→ **DATA UNDER STUDY**
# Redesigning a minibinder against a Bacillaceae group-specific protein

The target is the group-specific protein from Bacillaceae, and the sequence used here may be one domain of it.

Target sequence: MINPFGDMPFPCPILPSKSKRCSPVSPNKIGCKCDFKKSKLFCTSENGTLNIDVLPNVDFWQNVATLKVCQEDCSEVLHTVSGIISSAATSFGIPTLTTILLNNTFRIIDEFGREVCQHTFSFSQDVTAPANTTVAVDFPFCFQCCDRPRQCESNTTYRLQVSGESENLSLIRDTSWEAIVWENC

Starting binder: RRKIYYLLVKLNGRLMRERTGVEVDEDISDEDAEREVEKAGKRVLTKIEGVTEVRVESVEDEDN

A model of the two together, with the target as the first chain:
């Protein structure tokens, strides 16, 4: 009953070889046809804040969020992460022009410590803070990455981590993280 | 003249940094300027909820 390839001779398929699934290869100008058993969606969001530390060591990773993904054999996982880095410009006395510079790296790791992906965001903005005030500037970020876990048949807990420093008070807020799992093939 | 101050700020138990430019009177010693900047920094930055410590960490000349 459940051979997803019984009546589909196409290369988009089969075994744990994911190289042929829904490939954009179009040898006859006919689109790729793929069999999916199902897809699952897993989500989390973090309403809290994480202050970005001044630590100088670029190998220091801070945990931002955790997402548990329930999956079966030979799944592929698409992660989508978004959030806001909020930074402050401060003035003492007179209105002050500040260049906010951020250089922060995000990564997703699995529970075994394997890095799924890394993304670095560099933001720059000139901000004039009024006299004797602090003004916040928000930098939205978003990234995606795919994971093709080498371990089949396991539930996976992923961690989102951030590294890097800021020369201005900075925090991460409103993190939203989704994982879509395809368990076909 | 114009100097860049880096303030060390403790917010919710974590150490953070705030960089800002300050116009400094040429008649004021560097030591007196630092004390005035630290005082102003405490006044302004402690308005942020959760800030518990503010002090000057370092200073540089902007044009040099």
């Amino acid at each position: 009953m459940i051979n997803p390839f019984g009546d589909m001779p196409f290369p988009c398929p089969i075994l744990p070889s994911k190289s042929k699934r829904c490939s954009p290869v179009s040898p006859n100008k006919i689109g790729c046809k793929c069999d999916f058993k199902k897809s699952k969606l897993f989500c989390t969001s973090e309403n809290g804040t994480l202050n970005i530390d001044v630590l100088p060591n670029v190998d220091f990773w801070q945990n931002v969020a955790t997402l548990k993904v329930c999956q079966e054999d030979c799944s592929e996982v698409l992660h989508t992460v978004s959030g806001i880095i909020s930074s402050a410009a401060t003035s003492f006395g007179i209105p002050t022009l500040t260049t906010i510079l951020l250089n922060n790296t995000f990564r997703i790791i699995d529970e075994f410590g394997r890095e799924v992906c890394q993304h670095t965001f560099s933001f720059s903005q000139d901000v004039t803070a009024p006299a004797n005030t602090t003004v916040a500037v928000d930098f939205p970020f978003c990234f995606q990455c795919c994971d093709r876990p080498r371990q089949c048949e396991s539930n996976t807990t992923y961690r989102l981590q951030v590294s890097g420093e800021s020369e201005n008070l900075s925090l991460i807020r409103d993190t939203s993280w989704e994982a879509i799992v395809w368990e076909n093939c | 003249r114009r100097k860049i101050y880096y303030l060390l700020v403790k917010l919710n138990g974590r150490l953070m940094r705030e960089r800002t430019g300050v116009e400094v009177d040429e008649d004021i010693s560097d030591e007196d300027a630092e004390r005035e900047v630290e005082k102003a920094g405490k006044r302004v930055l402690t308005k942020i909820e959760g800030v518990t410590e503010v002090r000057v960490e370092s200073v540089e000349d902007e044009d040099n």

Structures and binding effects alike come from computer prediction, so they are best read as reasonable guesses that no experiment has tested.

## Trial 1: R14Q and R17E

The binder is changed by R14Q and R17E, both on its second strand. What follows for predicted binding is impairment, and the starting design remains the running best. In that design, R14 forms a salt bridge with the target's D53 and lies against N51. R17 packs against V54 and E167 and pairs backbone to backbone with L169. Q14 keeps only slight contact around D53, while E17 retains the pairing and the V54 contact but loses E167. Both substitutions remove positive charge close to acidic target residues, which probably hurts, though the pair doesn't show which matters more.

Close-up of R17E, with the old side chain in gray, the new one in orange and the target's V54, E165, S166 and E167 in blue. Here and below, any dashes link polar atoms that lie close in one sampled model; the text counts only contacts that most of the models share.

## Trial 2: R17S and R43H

→ **ASSIGNMENT**
Report every line of the entries that carries the word "specific".

→ **RESULT FOR THIS TASK**
# Redesigning a minibinder against a Bacillaceae group-specific protein
The target is the group-specific protein from Bacillaceae, and the sequence used here may be one domain of it.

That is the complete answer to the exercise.